Task inputs
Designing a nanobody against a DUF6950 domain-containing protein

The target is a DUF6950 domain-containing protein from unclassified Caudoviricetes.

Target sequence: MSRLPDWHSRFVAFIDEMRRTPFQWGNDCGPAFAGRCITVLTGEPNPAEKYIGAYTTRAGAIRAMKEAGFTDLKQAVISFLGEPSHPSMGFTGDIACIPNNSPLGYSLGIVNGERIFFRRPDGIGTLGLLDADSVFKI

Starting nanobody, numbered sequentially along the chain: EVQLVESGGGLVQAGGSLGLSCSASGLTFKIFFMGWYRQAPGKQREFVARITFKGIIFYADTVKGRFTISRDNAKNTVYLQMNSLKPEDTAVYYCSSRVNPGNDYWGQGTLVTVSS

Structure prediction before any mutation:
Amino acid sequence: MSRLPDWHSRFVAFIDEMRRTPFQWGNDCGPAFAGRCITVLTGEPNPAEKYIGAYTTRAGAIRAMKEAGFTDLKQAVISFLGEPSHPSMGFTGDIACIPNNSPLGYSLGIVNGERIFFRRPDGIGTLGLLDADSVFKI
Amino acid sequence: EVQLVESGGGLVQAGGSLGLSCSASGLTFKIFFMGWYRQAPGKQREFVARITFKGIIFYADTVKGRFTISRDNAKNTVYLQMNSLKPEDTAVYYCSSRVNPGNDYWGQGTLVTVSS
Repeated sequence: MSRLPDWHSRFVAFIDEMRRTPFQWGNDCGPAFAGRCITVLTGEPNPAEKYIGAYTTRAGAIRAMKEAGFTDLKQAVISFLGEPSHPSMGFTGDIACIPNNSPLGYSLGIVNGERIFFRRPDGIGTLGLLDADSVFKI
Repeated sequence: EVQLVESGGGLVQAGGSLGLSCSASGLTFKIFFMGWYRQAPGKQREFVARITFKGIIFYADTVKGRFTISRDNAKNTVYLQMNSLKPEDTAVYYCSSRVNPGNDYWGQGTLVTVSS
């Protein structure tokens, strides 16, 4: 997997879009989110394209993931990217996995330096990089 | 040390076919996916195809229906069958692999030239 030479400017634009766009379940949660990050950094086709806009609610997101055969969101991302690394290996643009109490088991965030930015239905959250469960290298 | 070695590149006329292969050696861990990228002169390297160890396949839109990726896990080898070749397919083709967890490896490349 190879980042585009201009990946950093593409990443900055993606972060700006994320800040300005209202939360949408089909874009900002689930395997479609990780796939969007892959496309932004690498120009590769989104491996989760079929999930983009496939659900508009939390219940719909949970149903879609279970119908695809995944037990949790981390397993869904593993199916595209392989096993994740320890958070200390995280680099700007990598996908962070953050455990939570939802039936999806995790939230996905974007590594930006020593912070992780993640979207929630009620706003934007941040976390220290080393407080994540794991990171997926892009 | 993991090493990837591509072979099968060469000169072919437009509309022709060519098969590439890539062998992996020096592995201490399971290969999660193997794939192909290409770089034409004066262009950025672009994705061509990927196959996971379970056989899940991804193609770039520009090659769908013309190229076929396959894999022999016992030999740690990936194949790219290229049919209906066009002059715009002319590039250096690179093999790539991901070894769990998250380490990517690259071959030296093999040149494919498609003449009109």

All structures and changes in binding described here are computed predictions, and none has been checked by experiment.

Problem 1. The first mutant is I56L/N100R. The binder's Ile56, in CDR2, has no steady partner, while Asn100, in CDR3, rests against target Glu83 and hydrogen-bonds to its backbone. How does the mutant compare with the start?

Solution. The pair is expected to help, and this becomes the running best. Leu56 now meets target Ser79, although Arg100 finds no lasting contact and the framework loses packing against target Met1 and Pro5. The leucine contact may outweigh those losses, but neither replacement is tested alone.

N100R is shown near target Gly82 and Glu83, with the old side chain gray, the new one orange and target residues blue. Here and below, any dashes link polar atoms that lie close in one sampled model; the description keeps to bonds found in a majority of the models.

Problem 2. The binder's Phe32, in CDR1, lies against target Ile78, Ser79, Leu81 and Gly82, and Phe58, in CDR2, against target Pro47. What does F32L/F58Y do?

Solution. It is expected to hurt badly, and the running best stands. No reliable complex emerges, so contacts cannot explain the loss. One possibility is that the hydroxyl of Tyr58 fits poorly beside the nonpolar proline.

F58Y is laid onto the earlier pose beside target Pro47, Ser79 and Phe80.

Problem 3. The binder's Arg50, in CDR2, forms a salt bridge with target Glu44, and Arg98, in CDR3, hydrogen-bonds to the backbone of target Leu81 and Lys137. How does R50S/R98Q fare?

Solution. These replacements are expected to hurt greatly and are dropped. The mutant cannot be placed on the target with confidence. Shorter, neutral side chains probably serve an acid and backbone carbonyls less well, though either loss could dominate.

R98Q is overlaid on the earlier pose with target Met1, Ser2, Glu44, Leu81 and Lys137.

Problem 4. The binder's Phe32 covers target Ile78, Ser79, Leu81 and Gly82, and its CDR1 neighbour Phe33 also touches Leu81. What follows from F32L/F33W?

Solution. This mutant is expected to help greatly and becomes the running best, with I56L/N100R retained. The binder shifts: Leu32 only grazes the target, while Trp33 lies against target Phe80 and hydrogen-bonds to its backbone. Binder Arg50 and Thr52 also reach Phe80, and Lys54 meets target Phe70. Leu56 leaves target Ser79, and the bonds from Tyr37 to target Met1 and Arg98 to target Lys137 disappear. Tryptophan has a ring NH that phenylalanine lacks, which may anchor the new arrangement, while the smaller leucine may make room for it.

Assignment
When a line in the records holds the string "best", copy that line.

Expected answer
Solution. The pair is expected to help, and this becomes the running best. Leu56 now meets target Ser79, although Arg100 finds no lasting contact and the framework loses packing against target Met1 and Pro5. The leucine contact may outweigh those losses, but neither replacement is tested alone.
Solution. It is expected to hurt badly, and the running best stands. No reliable complex emerges, so contacts cannot explain the loss. One possibility is that the hydroxyl of Tyr58 fits poorly beside the nonpolar proline.
Solution. This mutant is expected to help greatly and becomes the running best, with I56L/N100R retained. The binder shifts: Leu32 only grazes the target, while Trp33 lies against target Phe80 and hydrogen-bonds to its backbone. Binder Arg50 and Thr52 also reach Phe80, and Lys54 meets target Phe70. Leu56 leaves target Ser79, and the bonds from Tyr37 to target Met1 and Arg98 to target Lys137 disappear. Tryptophan has a ring NH that phenylalanine lacks, which may anchor the new arrangement, while the smaller leucine may make room for it.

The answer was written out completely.